WORK ORDER → Lines in the following data that contain the string "against" are to be counted. Report only their number.

┌─ PROVIDED ENTRIES

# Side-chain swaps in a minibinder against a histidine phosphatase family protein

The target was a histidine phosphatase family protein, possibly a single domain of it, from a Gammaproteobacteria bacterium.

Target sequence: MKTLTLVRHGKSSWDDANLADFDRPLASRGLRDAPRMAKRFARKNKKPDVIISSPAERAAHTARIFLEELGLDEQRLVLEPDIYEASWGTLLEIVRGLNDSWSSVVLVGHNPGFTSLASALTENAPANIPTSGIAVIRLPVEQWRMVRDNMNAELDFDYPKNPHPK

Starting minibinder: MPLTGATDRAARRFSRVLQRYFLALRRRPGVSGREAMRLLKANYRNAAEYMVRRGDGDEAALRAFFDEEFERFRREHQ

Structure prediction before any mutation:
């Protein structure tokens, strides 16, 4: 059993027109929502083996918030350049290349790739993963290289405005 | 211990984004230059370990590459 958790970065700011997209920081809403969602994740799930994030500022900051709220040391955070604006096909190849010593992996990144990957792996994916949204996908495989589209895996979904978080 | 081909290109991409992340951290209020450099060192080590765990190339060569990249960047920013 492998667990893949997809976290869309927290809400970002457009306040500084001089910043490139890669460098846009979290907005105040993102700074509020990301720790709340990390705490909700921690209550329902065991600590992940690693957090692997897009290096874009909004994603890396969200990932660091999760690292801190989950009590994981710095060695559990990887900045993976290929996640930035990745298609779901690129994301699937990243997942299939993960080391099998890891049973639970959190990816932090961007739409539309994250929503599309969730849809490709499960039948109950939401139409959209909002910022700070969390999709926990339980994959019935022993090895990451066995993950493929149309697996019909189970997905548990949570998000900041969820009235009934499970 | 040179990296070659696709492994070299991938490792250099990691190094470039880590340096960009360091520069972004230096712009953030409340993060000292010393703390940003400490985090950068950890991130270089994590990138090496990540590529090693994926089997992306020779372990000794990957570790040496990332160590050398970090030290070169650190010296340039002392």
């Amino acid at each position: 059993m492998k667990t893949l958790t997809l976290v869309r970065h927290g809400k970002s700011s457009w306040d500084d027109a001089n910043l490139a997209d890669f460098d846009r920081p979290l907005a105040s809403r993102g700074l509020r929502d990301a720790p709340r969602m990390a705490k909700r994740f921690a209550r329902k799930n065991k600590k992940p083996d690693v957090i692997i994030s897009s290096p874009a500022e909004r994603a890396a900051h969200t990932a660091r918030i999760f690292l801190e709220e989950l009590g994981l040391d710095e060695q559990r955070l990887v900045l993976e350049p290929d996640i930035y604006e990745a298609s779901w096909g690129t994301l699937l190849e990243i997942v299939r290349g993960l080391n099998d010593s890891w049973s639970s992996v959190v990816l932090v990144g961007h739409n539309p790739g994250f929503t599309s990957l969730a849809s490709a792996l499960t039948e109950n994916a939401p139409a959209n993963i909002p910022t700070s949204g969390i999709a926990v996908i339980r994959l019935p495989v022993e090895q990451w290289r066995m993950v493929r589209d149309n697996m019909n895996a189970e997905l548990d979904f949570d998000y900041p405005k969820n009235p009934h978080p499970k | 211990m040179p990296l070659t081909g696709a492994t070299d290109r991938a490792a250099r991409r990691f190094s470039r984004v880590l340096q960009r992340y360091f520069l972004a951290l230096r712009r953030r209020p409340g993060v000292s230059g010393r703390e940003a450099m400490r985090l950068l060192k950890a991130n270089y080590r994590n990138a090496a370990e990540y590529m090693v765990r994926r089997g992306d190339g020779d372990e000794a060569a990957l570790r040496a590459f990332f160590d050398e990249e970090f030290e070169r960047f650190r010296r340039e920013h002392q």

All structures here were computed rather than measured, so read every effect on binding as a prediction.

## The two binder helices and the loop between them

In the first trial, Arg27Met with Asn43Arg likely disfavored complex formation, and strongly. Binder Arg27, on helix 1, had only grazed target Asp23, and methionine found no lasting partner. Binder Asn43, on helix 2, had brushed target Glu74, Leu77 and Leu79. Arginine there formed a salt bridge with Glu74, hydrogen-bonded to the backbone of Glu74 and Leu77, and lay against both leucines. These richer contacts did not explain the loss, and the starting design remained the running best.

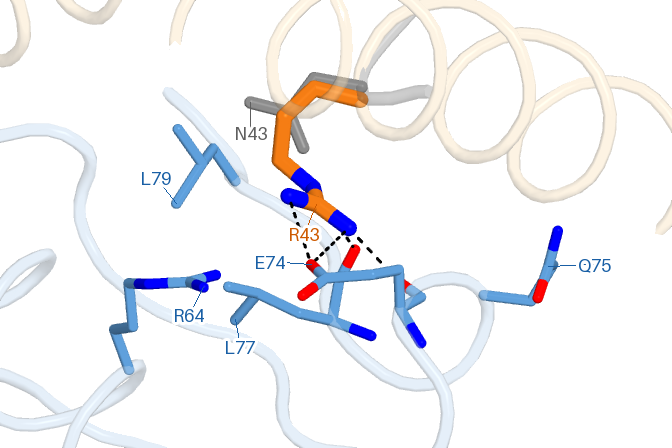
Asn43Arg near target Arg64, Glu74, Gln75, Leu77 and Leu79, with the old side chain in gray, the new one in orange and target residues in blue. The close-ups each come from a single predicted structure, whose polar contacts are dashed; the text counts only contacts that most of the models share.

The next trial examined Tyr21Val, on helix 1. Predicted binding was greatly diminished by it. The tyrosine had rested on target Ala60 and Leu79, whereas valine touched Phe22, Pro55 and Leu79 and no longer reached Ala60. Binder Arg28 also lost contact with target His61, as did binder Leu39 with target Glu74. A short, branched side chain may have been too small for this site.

└─

ANSWER AREA → 2